第157話 噂の男

「いやぁ~……今日はほんっと助かったぜ!」


「いえ~! こちらこそ丁寧な説明してもらって助かりましたよ!」


 レルヴの街、クエストからの帰路につくエステル一行の姿があった。

 今回の同行者『グレッグ』の言葉にエステルも頭を下げて返事をしている。


単独ソロクエストで稼ぐことはできるんだが、この時期ならギルドからの謝礼が出る分、得なんでな~。ソロで出ているうちに同行の申請がきたら、と思うと待機しちまうんだが、すでに手持ちが尽きて宿を追い出される寸前だったからな~!」


「おぉ……! ぎりぎり乗り越えたということですねっ!」


 そうなる前に単独ソロに出たほうが良かったんじゃ……

 と、エステルとルリーテが唇へ指の腹を押し当てつつ首を傾げているが、エディットは会話に乗っかっている様子である。

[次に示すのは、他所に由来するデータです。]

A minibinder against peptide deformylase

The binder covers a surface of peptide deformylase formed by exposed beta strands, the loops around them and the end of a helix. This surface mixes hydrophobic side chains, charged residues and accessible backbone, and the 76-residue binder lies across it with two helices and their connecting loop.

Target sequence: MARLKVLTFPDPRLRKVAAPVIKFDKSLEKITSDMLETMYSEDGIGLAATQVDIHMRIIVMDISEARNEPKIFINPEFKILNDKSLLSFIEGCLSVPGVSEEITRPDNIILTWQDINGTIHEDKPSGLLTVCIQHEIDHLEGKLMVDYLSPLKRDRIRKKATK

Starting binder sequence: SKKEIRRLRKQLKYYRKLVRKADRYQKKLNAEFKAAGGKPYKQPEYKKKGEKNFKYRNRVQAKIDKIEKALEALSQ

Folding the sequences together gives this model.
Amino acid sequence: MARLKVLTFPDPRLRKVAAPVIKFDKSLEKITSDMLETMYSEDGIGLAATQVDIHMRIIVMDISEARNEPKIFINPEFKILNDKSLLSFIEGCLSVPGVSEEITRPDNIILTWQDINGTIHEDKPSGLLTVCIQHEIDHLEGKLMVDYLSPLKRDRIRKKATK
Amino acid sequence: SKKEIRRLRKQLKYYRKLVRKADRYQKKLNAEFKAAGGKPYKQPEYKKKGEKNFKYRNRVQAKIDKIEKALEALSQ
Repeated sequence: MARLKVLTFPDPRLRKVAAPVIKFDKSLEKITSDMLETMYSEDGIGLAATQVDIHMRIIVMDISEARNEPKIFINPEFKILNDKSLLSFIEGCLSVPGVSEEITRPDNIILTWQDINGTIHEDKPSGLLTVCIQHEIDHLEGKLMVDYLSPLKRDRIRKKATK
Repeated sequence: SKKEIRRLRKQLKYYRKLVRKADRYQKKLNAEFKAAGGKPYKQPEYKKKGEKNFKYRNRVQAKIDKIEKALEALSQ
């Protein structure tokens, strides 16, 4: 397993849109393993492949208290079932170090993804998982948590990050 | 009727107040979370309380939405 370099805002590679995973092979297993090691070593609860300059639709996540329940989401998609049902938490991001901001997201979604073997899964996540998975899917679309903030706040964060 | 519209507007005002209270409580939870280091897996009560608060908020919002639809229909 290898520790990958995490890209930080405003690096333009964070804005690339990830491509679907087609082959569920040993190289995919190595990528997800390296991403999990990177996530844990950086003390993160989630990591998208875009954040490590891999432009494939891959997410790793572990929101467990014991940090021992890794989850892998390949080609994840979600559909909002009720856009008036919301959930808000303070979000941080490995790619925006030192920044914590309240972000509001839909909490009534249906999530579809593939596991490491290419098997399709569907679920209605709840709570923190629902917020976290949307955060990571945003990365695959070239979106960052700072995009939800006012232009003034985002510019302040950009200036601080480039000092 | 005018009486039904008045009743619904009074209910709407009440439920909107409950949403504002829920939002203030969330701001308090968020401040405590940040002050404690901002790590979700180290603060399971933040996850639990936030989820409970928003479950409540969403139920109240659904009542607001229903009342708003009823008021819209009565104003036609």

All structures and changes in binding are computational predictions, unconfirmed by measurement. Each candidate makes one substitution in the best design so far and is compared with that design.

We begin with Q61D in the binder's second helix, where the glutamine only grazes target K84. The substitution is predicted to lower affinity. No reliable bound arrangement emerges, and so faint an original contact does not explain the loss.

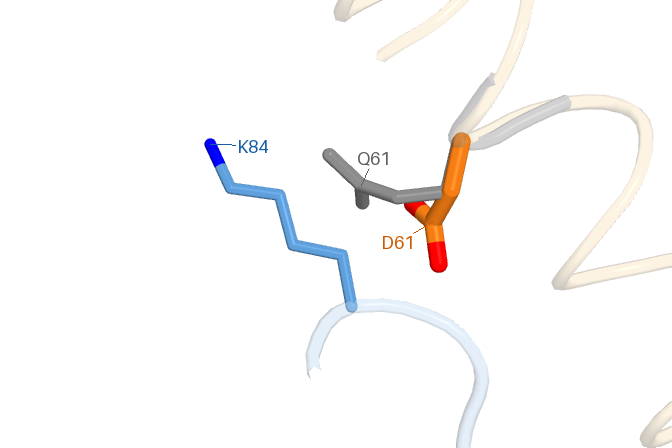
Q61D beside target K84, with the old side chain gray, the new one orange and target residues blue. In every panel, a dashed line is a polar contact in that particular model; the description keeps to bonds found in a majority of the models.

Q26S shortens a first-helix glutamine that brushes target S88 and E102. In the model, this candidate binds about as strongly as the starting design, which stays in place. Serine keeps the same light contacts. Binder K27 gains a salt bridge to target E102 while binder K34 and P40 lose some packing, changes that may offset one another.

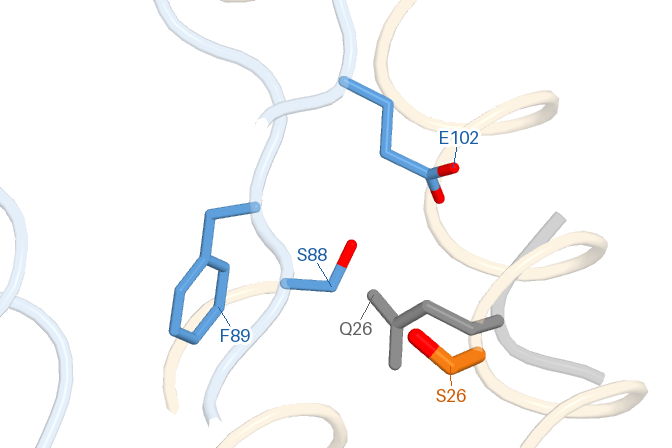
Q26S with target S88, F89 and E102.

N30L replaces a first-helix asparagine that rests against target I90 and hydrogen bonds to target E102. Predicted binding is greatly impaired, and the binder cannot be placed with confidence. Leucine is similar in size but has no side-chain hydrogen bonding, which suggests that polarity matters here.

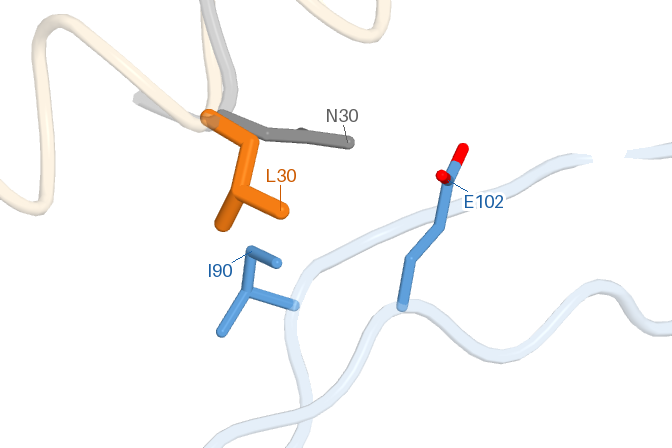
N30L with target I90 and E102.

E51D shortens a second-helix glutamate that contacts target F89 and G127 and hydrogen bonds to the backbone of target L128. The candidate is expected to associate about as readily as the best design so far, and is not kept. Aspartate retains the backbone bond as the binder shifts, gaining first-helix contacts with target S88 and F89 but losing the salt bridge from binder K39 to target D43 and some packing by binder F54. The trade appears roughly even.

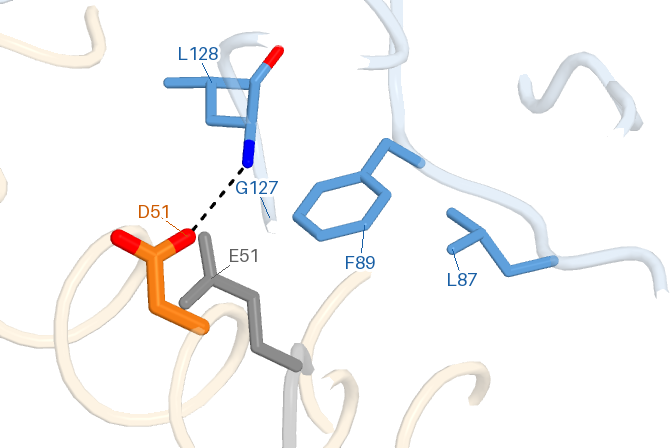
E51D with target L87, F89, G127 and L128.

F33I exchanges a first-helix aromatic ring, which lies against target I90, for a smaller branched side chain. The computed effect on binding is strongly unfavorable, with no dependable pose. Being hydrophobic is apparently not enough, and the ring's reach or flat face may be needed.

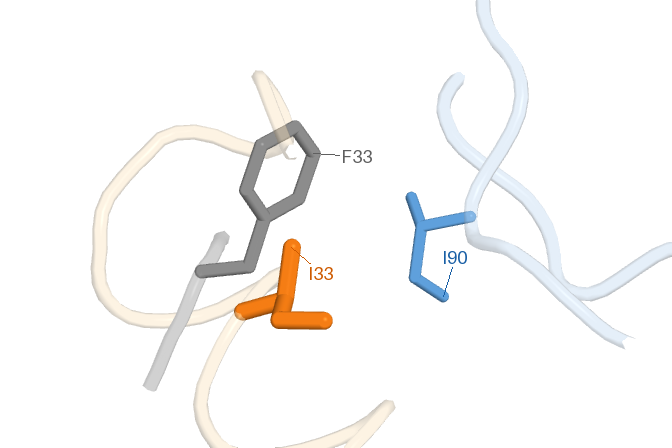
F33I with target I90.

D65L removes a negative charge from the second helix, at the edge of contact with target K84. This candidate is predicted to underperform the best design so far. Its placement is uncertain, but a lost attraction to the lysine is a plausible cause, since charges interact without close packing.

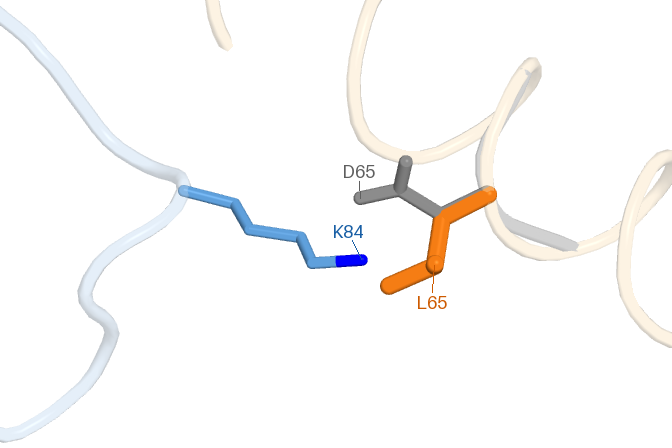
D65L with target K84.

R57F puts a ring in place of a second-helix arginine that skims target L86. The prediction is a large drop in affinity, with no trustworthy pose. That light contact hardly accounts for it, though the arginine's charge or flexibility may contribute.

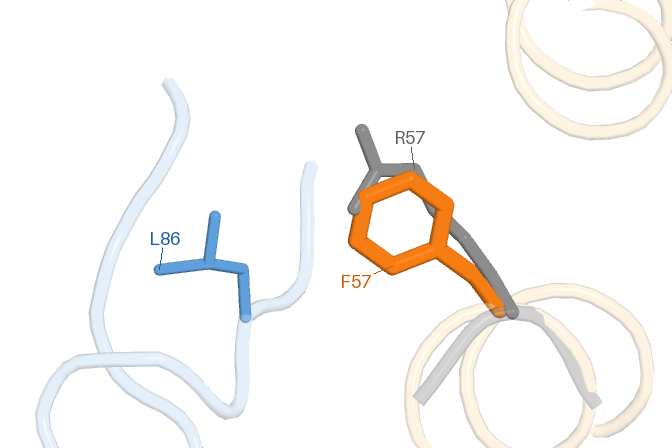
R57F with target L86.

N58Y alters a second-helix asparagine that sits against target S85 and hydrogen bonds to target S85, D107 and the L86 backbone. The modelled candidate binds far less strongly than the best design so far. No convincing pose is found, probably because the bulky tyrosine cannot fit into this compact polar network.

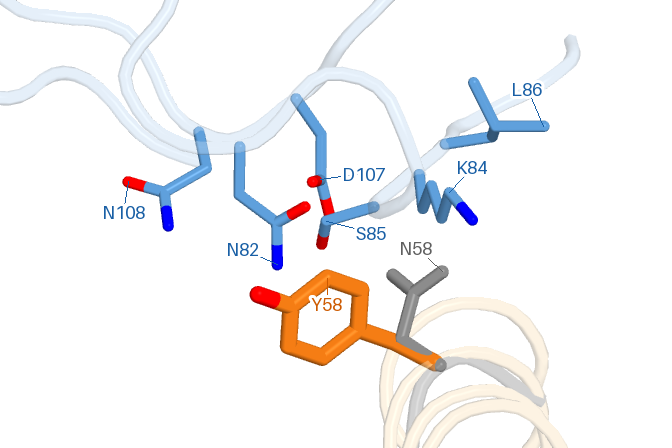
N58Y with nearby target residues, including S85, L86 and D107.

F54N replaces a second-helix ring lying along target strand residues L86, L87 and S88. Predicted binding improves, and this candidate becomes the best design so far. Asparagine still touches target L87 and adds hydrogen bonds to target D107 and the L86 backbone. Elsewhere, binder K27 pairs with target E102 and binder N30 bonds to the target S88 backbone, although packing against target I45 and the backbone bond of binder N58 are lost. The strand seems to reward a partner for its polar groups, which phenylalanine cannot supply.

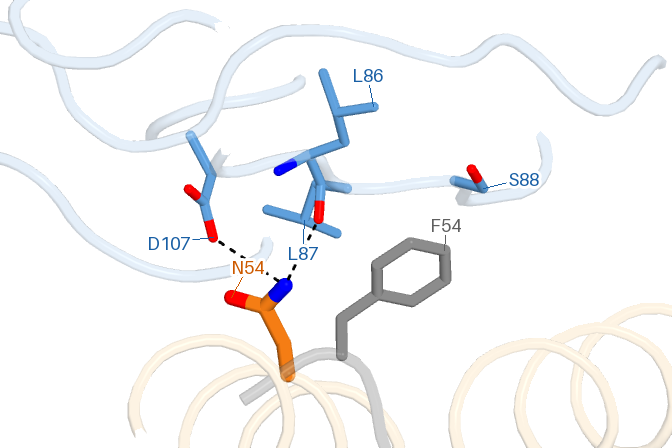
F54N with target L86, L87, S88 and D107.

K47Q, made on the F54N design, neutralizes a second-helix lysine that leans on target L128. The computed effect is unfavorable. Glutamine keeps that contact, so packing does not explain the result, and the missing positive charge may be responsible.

「ああ! これでまたしばらくは持ちそうだ! それじゃーオレはあっちの宿だからここでお別れだ! 今はフリーだから同行に限らず臨時パーティでも呼んでくれると助かるぜ!」


 手を上げながら差し掛かった道を曲がって行くグレッグ。


「はい! ありがとうございました!」


 エステルが答え、三種さんにん揃って後ろ姿へ手を振る。

 グレッグの姿が見えなくなったことを確認すると、彼女たちは顔を突き合わせた。


「ん~……わたしとしては何も問題なかった……と思う」


わたしも同感です。むしろ意思疎通コミュニケーション能力が高いので、むしろこのような初見の同行に向いているとさえ感じました」


「あたしも他の方となんら違いを感じませんでしたねっ。やはり噂は噂ということではないでしょうかっ?」

『チププッ!』


 エステルたちがこのように解散直後でありながら、観察結果を共有しているのは理由わけがあった。



◇◆

「立場上、私たちが申請を断ることはできませんが……ん~……」


 休息日の夜の一幕である。

 エディットからのリクエストを受け、翌日の同行者の申請にグレッグの名前を出した際、受付の受精種エルフの男がやや神妙な面持ちを見せたのである。


「何か気掛かりなことがあるんですか……?」


 続く言葉を吟味する男へエステルが身を乗り出しながら問いかけた。


「紹介所側の立場として噂に踊らされるわけにはいかないのですが……」


 男は前置きとばかりに咳払いを挟む。


「グレッグさんは以前組んだ臨時パーティが壊滅しているのです」


 私情を取り払い、ありのままの事実だけを述べた。

 それをどう咀嚼するかはエステルあなたたち次第と言わんばかりに。


「それ自体は珍しいことではありません。ですが……彼はその時、無傷で生還しています」


 受付の男は真っすぐ見据えたエステルから目を逸らすことはない。


「報告じたいも彼が行っており、その際に自身は奇襲で気を失っていて正確な事情を把握していない、とのことです。そして補足するなら、その当時のパーティメンバーは一種ひとりも見つかっていません。死体すらも……です」


 事実だけを羅列した説明を終えると、男は視線を下げる。

 現状であれば、わざわざいわくつきの相手を選ぶことはない、そう告げるように。


「はい……! ご説明ありがとうございます。でも……噂は噂……ってこともあるので、申請お願いします!」


「そう……ですか……。分かりました。それでは明日に予定を組みますので、十分に気を付けていってらっしゃいませ」



◇◆

「考えられるのは昨日の口調からすると、はぐれ星団とかに対する種身売買じんしんばいばいとか、パーティの役割を全うせずに逃げ出した、とかそういうことを伝えたかったんだよね?」


「そうだと思いますねっ! でも至って普通の同行だったので! というか、あたしが推薦しておいてなんですが、エステルさんもよく決断をしてくれたとは思っています……」


 宿への帰路につきながら昨日のやりとりを振り返っている。

 エディットはエディットで自身の提案ということもあり、いつも以上に気を張っていたことはたしかであろう。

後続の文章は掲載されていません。